■ **What you need to do**:
Carry none of the pictures over; write out the complete data exactly.
+++++
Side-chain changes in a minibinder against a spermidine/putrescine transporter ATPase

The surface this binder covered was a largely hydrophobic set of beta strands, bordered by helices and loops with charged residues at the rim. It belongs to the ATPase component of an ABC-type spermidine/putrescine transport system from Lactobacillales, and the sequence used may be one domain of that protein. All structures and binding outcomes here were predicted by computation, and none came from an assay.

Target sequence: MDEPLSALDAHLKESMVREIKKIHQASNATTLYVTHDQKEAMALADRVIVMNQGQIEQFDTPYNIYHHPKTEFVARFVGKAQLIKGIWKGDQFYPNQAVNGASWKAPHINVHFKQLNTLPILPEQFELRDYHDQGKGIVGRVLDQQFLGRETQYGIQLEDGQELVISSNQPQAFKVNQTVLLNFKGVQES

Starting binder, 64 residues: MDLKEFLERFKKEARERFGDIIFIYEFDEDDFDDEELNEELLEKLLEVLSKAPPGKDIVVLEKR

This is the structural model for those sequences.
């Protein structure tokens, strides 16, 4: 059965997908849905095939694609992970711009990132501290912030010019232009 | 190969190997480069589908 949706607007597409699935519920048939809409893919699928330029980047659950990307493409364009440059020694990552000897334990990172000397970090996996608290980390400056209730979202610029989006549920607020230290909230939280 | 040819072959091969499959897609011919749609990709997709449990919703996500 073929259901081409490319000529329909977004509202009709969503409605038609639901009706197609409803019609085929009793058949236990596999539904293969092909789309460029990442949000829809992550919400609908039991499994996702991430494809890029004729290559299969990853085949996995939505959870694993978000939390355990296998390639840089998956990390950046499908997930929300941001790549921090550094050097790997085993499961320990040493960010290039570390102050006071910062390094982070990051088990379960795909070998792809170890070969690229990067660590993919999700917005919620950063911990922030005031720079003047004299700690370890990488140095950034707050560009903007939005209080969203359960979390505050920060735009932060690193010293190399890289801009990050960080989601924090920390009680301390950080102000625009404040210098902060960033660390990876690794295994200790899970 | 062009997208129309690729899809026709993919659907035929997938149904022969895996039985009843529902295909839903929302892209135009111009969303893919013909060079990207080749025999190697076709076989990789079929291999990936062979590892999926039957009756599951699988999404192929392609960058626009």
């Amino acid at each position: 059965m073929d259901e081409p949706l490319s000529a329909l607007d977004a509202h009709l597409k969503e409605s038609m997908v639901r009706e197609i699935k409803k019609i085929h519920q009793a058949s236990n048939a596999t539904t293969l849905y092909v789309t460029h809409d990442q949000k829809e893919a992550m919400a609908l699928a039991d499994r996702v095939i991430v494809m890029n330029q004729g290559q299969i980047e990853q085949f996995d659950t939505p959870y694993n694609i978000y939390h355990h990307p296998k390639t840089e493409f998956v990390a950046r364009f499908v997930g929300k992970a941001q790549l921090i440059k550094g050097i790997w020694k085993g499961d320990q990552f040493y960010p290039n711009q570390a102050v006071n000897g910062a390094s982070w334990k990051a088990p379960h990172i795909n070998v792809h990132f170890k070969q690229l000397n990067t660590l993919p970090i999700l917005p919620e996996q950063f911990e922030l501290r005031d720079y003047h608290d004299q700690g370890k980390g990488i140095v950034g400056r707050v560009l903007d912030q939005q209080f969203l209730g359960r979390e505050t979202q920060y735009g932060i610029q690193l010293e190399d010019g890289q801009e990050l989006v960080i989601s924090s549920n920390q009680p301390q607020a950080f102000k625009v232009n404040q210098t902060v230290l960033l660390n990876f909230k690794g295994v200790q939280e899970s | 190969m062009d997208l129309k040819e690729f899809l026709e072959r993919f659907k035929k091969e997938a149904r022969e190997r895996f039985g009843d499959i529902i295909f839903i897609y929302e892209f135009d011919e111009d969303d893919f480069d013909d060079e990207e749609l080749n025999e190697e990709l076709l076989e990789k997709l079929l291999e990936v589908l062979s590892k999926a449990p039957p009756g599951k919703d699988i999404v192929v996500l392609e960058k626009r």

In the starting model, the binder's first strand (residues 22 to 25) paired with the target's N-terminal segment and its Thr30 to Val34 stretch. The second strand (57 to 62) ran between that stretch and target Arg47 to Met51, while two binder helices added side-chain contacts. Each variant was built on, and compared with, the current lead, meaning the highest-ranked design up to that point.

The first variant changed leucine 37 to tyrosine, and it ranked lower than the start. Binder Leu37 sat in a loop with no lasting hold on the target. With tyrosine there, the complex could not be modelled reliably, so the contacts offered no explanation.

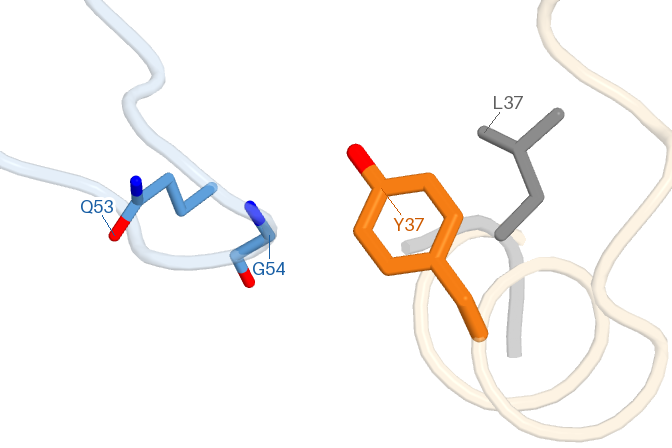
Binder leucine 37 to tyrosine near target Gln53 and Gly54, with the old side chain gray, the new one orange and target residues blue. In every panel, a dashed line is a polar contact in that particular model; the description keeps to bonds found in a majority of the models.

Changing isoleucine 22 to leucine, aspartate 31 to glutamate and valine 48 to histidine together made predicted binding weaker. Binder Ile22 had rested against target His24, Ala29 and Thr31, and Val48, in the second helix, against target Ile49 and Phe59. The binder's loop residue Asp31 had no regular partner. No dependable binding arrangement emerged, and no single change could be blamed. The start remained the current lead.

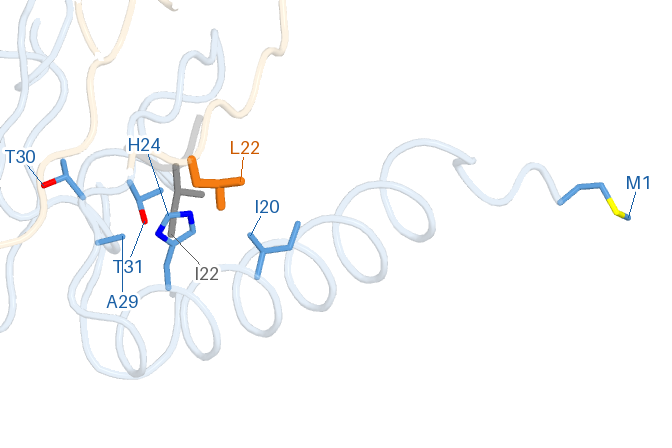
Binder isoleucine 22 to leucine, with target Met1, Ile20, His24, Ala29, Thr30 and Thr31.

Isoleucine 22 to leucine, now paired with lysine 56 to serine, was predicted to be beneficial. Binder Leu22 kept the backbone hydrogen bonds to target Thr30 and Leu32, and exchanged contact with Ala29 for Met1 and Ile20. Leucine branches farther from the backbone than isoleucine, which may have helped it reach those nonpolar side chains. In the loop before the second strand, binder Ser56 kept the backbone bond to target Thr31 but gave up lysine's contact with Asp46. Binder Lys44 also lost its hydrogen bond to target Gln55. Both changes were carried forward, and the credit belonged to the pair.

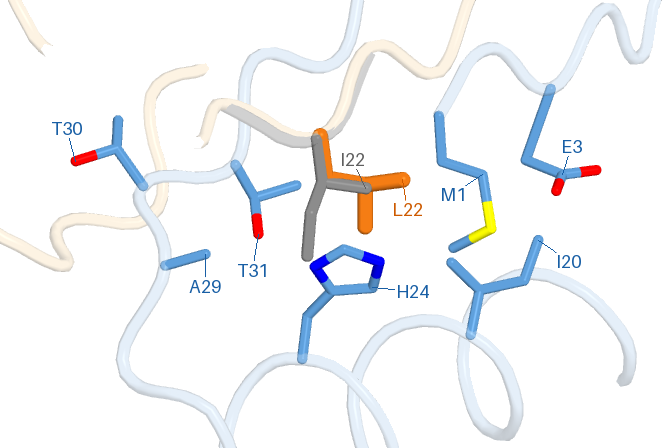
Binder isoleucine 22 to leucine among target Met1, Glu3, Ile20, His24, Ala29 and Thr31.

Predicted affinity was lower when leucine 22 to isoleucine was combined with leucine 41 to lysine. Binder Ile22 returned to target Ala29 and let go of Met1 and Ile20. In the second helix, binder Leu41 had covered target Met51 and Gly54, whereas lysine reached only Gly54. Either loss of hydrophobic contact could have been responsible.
+++++
■ **Response to the exercise**:
Side-chain changes in a minibinder against a spermidine/putrescine transporter ATPase

The surface this binder covered was a largely hydrophobic set of beta strands, bordered by helices and loops with charged residues at the rim. It belongs to the ATPase component of an ABC-type spermidine/putrescine transport system from Lactobacillales, and the sequence used may be one domain of that protein. All structures and binding outcomes here were predicted by computation, and none came from an assay.

Target sequence: MDEPLSALDAHLKESMVREIKKIHQASNATTLYVTHDQKEAMALADRVIVMNQGQIEQFDTPYNIYHHPKTEFVARFVGKAQLIKGIWKGDQFYPNQAVNGASWKAPHINVHFKQLNTLPILPEQFELRDYHDQGKGIVGRVLDQQFLGRETQYGIQLEDGQELVISSNQPQAFKVNQTVLLNFKGVQES

Starting binder, 64 residues: MDLKEFLERFKKEARERFGDIIFIYEFDEDDFDDEELNEELLEKLLEVLSKAPPGKDIVVLEKR

This is the structural model for those sequences.
């Protein structure tokens, strides 16, 4: 059965997908849905095939694609992970711009990132501290912030010019232009 | 190969190997480069589908 949706607007597409699935519920048939809409893919699928330029980047659950990307493409364009440059020694990552000897334990990172000397970090996996608290980390400056209730979202610029989006549920607020230290909230939280 | 040819072959091969499959897609011919749609990709997709449990919703996500 073929259901081409490319000529329909977004509202009709969503409605038609639901009706197609409803019609085929009793058949236990596999539904293969092909789309460029990442949000829809992550919400609908039991499994996702991430494809890029004729290559299969990853085949996995939505959870694993978000939390355990296998390639840089998956990390950046499908997930929300941001790549921090550094050097790997085993499961320990040493960010290039570390102050006071910062390094982070990051088990379960795909070998792809170890070969690229990067660590993919999700917005919620950063911990922030005031720079003047004299700690370890990488140095950034707050560009903007939005209080969203359960979390505050920060735009932060690193010293190399890289801009990050960080989601924090920390009680301390950080102000625009404040210098902060960033660390990876690794295994200790899970 | 062009997208129309690729899809026709993919659907035929997938149904022969895996039985009843529902295909839903929302892209135009111009969303893919013909060079990207080749025999190697076709076989990789079929291999990936062979590892999926039957009756599951699988999404192929392609960058626009």
């Amino acid at each position: 059965m073929d259901e081409p949706l490319s000529a329909l607007d977004a509202h009709l597409k969503e409605s038609m997908v639901r009706e197609i699935k409803k019609i085929h519920q009793a058949s236990n048939a596999t539904t293969l849905y092909v789309t460029h809409d990442q949000k829809e893919a992550m919400a609908l699928a039991d499994r996702v095939i991430v494809m890029n330029q004729g290559q299969i980047e990853q085949f996995d659950t939505p959870y694993n694609i978000y939390h355990h990307p296998k390639t840089e493409f998956v990390a950046r364009f499908v997930g929300k992970a941001q790549l921090i440059k550094g050097i790997w020694k085993g499961d320990q990552f040493y960010p290039n711009q570390a102050v006071n000897g910062a390094s982070w334990k990051a088990p379960h990172i795909n070998v792809h990132f170890k070969q690229l000397n990067t660590l993919p970090i999700l917005p919620e996996q950063f911990e922030l501290r005031d720079y003047h608290d004299q700690g370890k980390g990488i140095v950034g400056r707050v560009l903007d912030q939005q209080f969203l209730g359960r979390e505050t979202q920060y735009g932060i610029q690193l010293e190399d010019g890289q801009e990050l989006v960080i989601s924090s549920n920390q009680p301390q607020a950080f102000k625009v232009n404040q210098t902060v230290l960033l660390n990876f909230k690794g295994v200790q939280e899970s | 190969m062009d997208l129309k040819e690729f899809l026709e072959r993919f659907k035929k091969e997938a149904r022969e190997r895996f039985g009843d499959i529902i295909f839903i897609y929302e892209f135009d011919e111009d969303d893919f480069d013909d060079e990207e749609l080749n025999e190697e990709l076709l076989e990789k997709l079929l291999e990936v589908l062979s590892k999926a449990p039957p009756g599951k919703d699988i999404v192929v996500l392609e960058k626009r």

In the starting model, the binder's first strand (residues 22 to 25) paired with the target's N-terminal segment and its Thr30 to Val34 stretch. The second strand (57 to 62) ran between that stretch and target Arg47 to Met51, while two binder helices added side-chain contacts. Each variant was built on, and compared with, the current lead, meaning the highest-ranked design up to that point.

The first variant changed leucine 37 to tyrosine, and it ranked lower than the start. Binder Leu37 sat in a loop with no lasting hold on the target. With tyrosine there, the complex could not be modelled reliably, so the contacts offered no explanation.

Binder leucine 37 to tyrosine near target Gln53 and Gly54, with the old side chain gray, the new one orange and target residues blue. In every panel, a dashed line is a polar contact in that particular model; the description keeps to bonds found in a majority of the models.

Changing isoleucine 22 to leucine, aspartate 31 to glutamate and valine 48 to histidine together made predicted binding weaker. Binder Ile22 had rested against target His24, Ala29 and Thr31, and Val48, in the second helix, against target Ile49 and Phe59. The binder's loop residue Asp31 had no regular partner. No dependable binding arrangement emerged, and no single change could be blamed. The start remained the current lead.

Binder isoleucine 22 to leucine, with target Met1, Ile20, His24, Ala29, Thr30 and Thr31.

Isoleucine 22 to leucine, now paired with lysine 56 to serine, was predicted to be beneficial. Binder Leu22 kept the backbone hydrogen bonds to target Thr30 and Leu32, and exchanged contact with Ala29 for Met1 and Ile20. Leucine branches farther from the backbone than isoleucine, which may have helped it reach those nonpolar side chains. In the loop before the second strand, binder Ser56 kept the backbone bond to target Thr31 but gave up lysine's contact with Asp46. Binder Lys44 also lost its hydrogen bond to target Gln55. Both changes were carried forward, and the credit belonged to the pair.

Binder isoleucine 22 to leucine among target Met1, Glu3, Ile20, His24, Ala29 and Thr31.

Predicted affinity was lower when leucine 22 to isoleucine was combined with leucine 41 to lysine. Binder Ile22 returned to target Ala29 and let go of Met1 and Ile20. In the second helix, binder Leu41 had covered target Met51 and Gly54, whereas lysine reached only Gly54. Either loss of hydrophobic contact could have been responsible.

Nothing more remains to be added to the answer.